• _REQUIRED WORK_:
Keeping every line intact, repeat the data word for word.

Data extracted from a collection
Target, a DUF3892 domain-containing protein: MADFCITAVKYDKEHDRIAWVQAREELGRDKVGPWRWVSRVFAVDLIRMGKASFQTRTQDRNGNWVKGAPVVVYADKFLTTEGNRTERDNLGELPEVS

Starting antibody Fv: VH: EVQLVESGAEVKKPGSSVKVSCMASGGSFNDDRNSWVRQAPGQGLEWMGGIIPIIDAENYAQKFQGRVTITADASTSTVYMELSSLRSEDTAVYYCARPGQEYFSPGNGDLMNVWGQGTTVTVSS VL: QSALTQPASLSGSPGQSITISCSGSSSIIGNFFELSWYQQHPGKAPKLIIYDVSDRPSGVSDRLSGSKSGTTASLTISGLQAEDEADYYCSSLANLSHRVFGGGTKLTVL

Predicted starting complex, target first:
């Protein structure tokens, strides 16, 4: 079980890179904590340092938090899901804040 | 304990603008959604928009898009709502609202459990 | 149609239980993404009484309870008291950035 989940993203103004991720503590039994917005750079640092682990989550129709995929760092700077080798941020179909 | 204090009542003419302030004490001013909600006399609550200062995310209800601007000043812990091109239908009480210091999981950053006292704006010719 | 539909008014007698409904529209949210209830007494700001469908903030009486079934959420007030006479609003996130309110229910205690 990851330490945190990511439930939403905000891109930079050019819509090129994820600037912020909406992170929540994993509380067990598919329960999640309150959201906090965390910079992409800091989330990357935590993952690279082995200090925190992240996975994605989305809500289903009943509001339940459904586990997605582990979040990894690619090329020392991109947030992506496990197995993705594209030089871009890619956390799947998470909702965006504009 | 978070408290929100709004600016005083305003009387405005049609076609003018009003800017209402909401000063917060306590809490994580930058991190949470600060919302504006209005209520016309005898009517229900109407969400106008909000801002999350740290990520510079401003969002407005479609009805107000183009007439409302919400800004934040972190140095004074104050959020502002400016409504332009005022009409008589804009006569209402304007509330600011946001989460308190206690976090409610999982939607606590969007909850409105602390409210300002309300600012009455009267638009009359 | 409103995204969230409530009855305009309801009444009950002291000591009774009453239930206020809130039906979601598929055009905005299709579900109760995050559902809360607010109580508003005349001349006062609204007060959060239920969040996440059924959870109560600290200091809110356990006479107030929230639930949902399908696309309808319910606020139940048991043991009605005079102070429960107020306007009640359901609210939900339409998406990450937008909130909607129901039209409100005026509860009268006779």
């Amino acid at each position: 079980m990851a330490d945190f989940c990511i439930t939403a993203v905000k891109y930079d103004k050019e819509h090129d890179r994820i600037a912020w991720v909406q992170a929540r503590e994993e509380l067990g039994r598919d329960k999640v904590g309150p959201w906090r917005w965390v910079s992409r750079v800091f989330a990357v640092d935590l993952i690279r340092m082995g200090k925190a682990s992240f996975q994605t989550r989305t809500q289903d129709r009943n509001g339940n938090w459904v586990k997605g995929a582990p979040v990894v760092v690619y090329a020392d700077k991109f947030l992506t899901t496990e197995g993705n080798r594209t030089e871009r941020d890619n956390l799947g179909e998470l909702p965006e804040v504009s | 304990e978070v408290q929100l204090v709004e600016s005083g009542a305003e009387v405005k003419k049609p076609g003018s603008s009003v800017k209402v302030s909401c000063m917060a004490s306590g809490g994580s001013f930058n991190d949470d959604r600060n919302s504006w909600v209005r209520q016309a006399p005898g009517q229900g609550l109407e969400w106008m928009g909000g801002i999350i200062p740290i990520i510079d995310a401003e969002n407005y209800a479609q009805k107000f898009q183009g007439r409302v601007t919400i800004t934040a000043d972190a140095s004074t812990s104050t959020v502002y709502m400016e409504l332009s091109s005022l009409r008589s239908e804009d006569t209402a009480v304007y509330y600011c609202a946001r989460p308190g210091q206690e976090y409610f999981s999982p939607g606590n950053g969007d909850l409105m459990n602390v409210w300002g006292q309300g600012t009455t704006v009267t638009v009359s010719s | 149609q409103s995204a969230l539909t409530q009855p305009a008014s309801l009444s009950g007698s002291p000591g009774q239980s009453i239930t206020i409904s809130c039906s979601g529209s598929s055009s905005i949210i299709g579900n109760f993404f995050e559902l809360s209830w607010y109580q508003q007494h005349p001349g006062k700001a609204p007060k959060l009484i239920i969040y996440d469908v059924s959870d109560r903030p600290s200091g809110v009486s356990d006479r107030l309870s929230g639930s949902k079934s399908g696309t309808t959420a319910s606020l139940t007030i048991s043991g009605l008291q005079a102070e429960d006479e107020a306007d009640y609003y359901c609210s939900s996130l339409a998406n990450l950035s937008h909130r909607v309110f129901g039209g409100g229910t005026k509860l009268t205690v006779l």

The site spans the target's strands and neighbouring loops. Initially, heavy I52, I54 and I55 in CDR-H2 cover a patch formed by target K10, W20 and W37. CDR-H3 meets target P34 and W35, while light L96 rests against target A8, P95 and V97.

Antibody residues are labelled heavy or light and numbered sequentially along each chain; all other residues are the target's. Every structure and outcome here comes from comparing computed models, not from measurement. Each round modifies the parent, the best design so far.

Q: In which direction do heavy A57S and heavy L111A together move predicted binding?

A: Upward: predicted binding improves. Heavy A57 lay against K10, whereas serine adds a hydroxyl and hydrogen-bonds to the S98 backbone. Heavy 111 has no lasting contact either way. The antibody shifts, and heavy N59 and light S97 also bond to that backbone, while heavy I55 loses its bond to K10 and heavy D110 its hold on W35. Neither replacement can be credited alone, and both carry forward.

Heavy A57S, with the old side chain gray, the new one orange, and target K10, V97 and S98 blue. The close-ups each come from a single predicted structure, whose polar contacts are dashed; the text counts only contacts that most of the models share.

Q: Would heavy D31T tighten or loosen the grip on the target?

• _TASK OUTPUT_:
Target, a DUF3892 domain-containing protein: MADFCITAVKYDKEHDRIAWVQAREELGRDKVGPWRWVSRVFAVDLIRMGKASFQTRTQDRNGNWVKGAPVVVYADKFLTTEGNRTERDNLGELPEVS

Starting antibody Fv: VH: EVQLVESGAEVKKPGSSVKVSCMASGGSFNDDRNSWVRQAPGQGLEWMGGIIPIIDAENYAQKFQGRVTITADASTSTVYMELSSLRSEDTAVYYCARPGQEYFSPGNGDLMNVWGQGTTVTVSS VL: QSALTQPASLSGSPGQSITISCSGSSSIIGNFFELSWYQQHPGKAPKLIIYDVSDRPSGVSDRLSGSKSGTTASLTISGLQAEDEADYYCSSLANLSHRVFGGGTKLTVL

Predicted starting complex, target first:
């Protein structure tokens, strides 16, 4: 079980890179904590340092938090899901804040 | 304990603008959604928009898009709502609202459990 | 149609239980993404009484309870008291950035 989940993203103004991720503590039994917005750079640092682990989550129709995929760092700077080798941020179909 | 204090009542003419302030004490001013909600006399609550200062995310209800601007000043812990091109239908009480210091999981950053006292704006010719 | 539909008014007698409904529209949210209830007494700001469908903030009486079934959420007030006479609003996130309110229910205690 990851330490945190990511439930939403905000891109930079050019819509090129994820600037912020909406992170929540994993509380067990598919329960999640309150959201906090965390910079992409800091989330990357935590993952690279082995200090925190992240996975994605989305809500289903009943509001339940459904586990997605582990979040990894690619090329020392991109947030992506496990197995993705594209030089871009890619956390799947998470909702965006504009 | 978070408290929100709004600016005083305003009387405005049609076609003018009003800017209402909401000063917060306590809490994580930058991190949470600060919302504006209005209520016309005898009517229900109407969400106008909000801002999350740290990520510079401003969002407005479609009805107000183009007439409302919400800004934040972190140095004074104050959020502002400016409504332009005022009409008589804009006569209402304007509330600011946001989460308190206690976090409610999982939607606590969007909850409105602390409210300002309300600012009455009267638009009359 | 409103995204969230409530009855305009309801009444009950002291000591009774009453239930206020809130039906979601598929055009905005299709579900109760995050559902809360607010109580508003005349001349006062609204007060959060239920969040996440059924959870109560600290200091809110356990006479107030929230639930949902399908696309309808319910606020139940048991043991009605005079102070429960107020306007009640359901609210939900339409998406990450937008909130909607129901039209409100005026509860009268006779």
């Amino acid at each position: 079980m990851a330490d945190f989940c990511i439930t939403a993203v905000k891109y930079d103004k050019e819509h090129d890179r994820i600037a912020w991720v909406q992170a929540r503590e994993e509380l067990g039994r598919d329960k999640v904590g309150p959201w906090r917005w965390v910079s992409r750079v800091f989330a990357v640092d935590l993952i690279r340092m082995g200090k925190a682990s992240f996975q994605t989550r989305t809500q289903d129709r009943n509001g339940n938090w459904v586990k997605g995929a582990p979040v990894v760092v690619y090329a020392d700077k991109f947030l992506t899901t496990e197995g993705n080798r594209t030089e871009r941020d890619n956390l799947g179909e998470l909702p965006e804040v504009s | 304990e978070v408290q929100l204090v709004e600016s005083g009542a305003e009387v405005k003419k049609p076609g003018s603008s009003v800017k209402v302030s909401c000063m917060a004490s306590g809490g994580s001013f930058n991190d949470d959604r600060n919302s504006w909600v209005r209520q016309a006399p005898g009517q229900g609550l109407e969400w106008m928009g909000g801002i999350i200062p740290i990520i510079d995310a401003e969002n407005y209800a479609q009805k107000f898009q183009g007439r409302v601007t919400i800004t934040a000043d972190a140095s004074t812990s104050t959020v502002y709502m400016e409504l332009s091109s005022l009409r008589s239908e804009d006569t209402a009480v304007y509330y600011c609202a946001r989460p308190g210091q206690e976090y409610f999981s999982p939607g606590n950053g969007d909850l409105m459990n602390v409210w300002g006292q309300g600012t009455t704006v009267t638009v009359s010719s | 149609q409103s995204a969230l539909t409530q009855p305009a008014s309801l009444s009950g007698s002291p000591g009774q239980s009453i239930t206020i409904s809130c039906s979601g529209s598929s055009s905005i949210i299709g579900n109760f993404f995050e559902l809360s209830w607010y109580q508003q007494h005349p001349g006062k700001a609204p007060k959060l009484i239920i969040y996440d469908v059924s959870d109560r903030p600290s200091g809110v009486s356990d006479r107030l309870s929230g639930s949902k079934s399908g696309t309808t959420a319910s606020l139940t007030i048991s043991g009605l008291q005079a102070e429960d006479e107020a306007d009640y609003y359901c609210s939900s996130l339409a998406n990450l950035s937008h909130r909607v309110f129901g039209g409100g229910t005026k509860l009268t205690v006779l």

The site spans the target's strands and neighbouring loops. Initially, heavy I52, I54 and I55 in CDR-H2 cover a patch formed by target K10, W20 and W37. CDR-H3 meets target P34 and W35, while light L96 rests against target A8, P95 and V97.

Antibody residues are labelled heavy or light and numbered sequentially along each chain; all other residues are the target's. Every structure and outcome here comes from comparing computed models, not from measurement. Each round modifies the parent, the best design so far.

Q: In which direction do heavy A57S and heavy L111A together move predicted binding?

A: Upward: predicted binding improves. Heavy A57 lay against K10, whereas serine adds a hydroxyl and hydrogen-bonds to the S98 backbone. Heavy 111 has no lasting contact either way. The antibody shifts, and heavy N59 and light S97 also bond to that backbone, while heavy I55 loses its bond to K10 and heavy D110 its hold on W35. Neither replacement can be credited alone, and both carry forward.

Heavy A57S, with the old side chain gray, the new one orange, and target K10, V97 and S98 blue. The close-ups each come from a single predicted structure, whose polar contacts are dashed; the text counts only contacts that most of the models share.

Q: Would heavy D31T tighten or loosen the grip on the target?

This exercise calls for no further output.